So, it is true. Some people are more equal than others.
More than 20 years ago I traveled with a delegation from the American Farm Bureau to assess China’s agricultural production. China was about to enter the world market but little was known about rural China and even if the nation would be a net importer or exporter of agricultural products.
We had been encouraged to refrain from discussions about socialism, capitalism, personal freedom and similar topics with our hosts. But while in Beijing we asked why most citizens on the street were riding bicycles and a few were in chauffer-driven limousines. We finally got our hosts to agree that some people are more equal than others.
Which brings me to New York Representative Jerrold Nadler who happens to support higher taxes but wants to protect the citizens of his high income state. His solution is to have the IRS adjust tax brackets in areas where the average cost of living is higher than the national average.
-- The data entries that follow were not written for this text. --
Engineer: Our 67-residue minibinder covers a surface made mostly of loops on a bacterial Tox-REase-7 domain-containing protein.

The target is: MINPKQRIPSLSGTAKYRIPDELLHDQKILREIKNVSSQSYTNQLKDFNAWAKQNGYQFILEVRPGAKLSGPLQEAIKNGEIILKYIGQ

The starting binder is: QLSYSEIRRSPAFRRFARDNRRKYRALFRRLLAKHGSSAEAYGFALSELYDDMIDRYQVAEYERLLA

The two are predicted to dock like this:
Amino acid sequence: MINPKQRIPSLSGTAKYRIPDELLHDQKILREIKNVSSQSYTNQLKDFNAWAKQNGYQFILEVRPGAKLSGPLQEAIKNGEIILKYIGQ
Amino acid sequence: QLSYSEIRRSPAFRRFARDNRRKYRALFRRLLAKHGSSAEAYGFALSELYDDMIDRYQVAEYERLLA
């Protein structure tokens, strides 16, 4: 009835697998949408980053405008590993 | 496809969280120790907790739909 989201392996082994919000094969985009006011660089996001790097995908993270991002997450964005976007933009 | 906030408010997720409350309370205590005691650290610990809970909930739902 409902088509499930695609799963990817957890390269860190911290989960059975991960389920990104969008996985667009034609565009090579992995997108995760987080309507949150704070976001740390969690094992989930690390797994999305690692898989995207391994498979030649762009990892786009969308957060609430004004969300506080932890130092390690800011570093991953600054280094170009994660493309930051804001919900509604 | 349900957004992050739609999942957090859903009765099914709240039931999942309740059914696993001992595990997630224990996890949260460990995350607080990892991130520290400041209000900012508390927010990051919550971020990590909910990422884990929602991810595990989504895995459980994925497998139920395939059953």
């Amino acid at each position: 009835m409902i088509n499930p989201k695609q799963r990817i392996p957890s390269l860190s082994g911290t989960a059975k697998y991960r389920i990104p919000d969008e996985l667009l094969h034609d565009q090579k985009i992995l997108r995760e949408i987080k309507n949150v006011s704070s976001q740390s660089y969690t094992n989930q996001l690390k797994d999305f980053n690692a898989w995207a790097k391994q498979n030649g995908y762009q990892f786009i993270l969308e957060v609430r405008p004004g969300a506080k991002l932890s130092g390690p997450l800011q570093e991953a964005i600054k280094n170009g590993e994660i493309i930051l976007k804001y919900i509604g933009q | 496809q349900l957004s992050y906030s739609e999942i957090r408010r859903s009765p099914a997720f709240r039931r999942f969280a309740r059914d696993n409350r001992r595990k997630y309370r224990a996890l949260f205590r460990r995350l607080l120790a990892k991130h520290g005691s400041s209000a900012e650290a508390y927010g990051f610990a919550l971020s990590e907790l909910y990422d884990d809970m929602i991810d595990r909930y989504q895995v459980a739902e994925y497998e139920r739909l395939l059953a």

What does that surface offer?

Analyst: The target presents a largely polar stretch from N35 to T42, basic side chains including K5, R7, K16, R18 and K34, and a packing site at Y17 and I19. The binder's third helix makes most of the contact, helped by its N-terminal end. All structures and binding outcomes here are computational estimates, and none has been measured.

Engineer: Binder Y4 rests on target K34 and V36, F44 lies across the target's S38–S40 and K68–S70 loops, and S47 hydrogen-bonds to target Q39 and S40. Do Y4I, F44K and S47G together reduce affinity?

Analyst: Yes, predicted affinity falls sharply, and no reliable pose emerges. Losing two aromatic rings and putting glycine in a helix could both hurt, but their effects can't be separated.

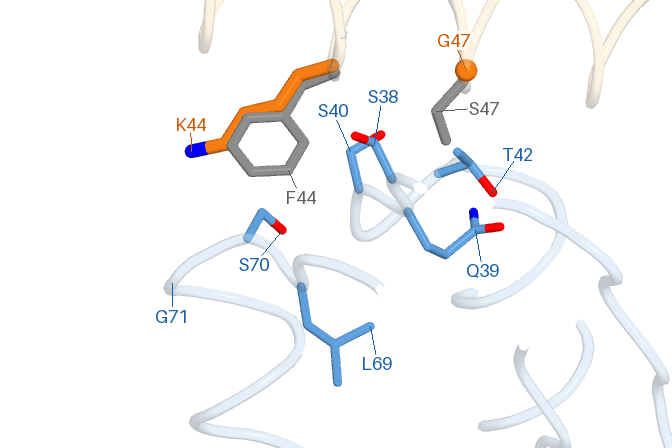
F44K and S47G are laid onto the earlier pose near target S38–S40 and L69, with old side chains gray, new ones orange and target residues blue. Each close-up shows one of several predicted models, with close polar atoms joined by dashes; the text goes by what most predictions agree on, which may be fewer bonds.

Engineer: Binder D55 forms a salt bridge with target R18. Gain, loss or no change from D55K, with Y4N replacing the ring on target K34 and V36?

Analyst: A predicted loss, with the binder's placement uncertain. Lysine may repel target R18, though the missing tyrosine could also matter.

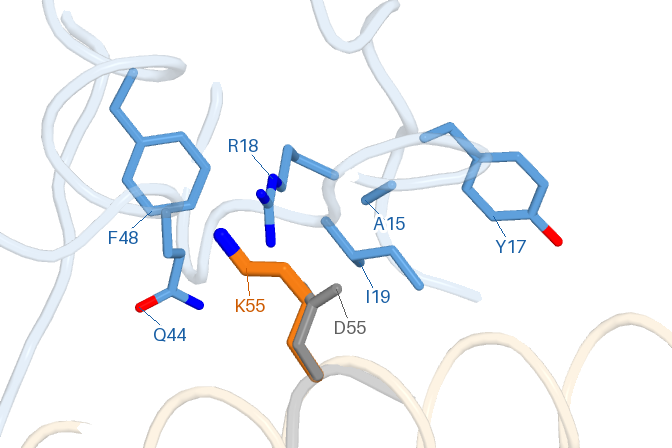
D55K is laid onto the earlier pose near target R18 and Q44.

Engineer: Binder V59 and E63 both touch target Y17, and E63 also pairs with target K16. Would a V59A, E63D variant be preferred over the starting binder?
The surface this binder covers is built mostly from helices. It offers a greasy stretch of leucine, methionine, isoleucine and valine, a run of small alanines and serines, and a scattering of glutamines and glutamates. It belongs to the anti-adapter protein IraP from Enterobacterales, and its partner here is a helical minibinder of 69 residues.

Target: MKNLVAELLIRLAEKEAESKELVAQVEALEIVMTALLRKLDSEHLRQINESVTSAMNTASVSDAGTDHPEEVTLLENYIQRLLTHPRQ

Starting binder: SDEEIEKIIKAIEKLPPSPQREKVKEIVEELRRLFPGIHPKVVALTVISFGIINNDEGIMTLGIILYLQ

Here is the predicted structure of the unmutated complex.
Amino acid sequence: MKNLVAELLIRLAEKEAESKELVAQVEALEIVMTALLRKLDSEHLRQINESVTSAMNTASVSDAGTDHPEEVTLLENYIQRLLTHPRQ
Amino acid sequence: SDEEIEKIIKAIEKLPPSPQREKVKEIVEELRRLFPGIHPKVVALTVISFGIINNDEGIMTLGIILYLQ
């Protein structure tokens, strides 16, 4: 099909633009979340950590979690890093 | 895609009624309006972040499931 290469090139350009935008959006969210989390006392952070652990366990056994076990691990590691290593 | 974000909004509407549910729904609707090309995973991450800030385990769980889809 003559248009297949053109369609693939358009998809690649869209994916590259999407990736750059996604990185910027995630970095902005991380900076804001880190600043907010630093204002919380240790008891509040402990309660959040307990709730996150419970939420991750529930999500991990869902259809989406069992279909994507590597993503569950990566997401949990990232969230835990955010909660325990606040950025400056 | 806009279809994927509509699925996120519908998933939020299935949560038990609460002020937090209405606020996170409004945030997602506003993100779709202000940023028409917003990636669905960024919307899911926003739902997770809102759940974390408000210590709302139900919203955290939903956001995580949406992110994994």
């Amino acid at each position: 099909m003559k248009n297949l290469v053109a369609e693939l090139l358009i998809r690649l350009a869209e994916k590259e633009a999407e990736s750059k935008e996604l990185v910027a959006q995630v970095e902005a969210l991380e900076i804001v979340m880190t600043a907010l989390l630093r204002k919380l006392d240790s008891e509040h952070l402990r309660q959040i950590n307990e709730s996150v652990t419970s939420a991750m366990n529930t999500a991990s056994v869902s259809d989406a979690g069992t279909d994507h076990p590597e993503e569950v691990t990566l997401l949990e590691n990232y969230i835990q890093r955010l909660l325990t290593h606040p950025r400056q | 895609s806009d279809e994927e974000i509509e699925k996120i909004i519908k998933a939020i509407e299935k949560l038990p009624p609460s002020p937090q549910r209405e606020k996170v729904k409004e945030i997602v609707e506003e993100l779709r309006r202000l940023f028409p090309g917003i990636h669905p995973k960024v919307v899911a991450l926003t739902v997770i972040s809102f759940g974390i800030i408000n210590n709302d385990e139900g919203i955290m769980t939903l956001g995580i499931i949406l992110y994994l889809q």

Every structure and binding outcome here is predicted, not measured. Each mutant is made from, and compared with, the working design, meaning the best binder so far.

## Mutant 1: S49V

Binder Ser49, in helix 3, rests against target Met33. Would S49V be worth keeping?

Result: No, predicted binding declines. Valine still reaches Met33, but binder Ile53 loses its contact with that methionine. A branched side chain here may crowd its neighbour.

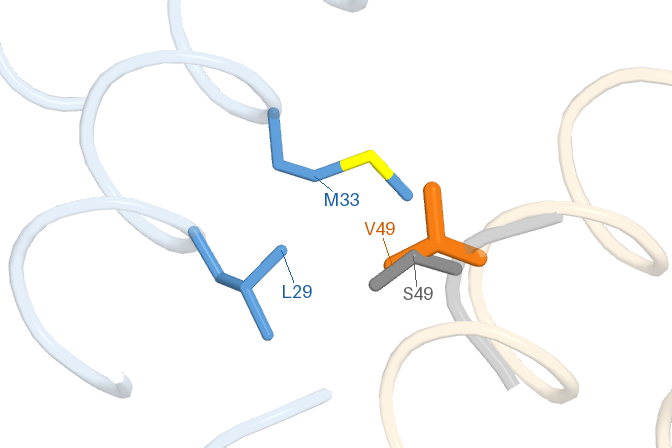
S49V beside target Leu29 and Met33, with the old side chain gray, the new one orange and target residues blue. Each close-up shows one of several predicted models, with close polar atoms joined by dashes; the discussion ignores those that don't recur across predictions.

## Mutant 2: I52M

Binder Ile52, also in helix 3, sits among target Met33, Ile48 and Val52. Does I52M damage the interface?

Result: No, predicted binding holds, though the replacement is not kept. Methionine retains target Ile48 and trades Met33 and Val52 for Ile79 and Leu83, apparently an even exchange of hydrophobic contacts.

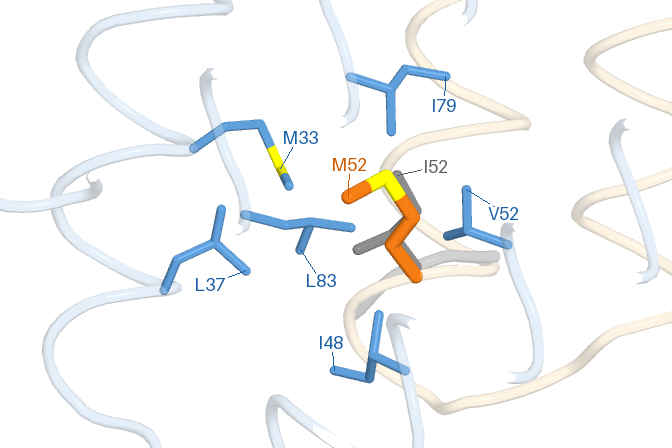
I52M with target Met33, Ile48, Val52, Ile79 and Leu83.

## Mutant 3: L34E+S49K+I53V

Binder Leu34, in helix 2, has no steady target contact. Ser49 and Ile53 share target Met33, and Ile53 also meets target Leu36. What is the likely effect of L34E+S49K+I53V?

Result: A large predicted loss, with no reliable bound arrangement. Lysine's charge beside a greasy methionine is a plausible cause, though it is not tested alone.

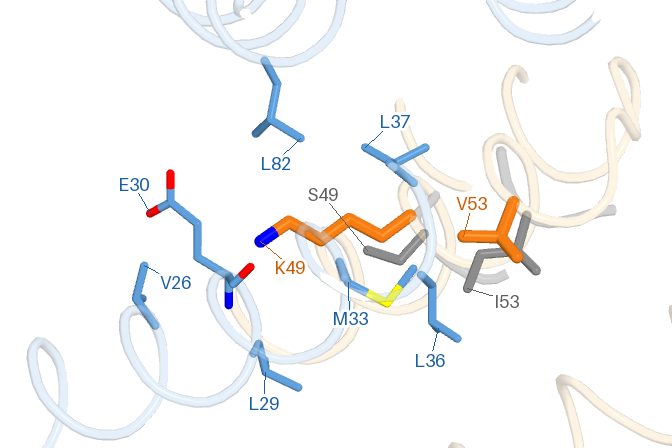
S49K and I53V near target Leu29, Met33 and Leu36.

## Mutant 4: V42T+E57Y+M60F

Nadler’s bill, called the Tax Equity Act would codify the concept that some people are more equal than others. For example a family with the same earnings in Manhattan would pay less federal income tax than the same family in, say, Spokane or Yakima or Olympia.
One of the reasons taxes run higher in New York has to do a lot with the local and state tax burden, union work rules, and heavy business regulation that make it more expensive to produce, sell and buy things.
A more accurate title for his proposal is the Blue State Tax Preference Act.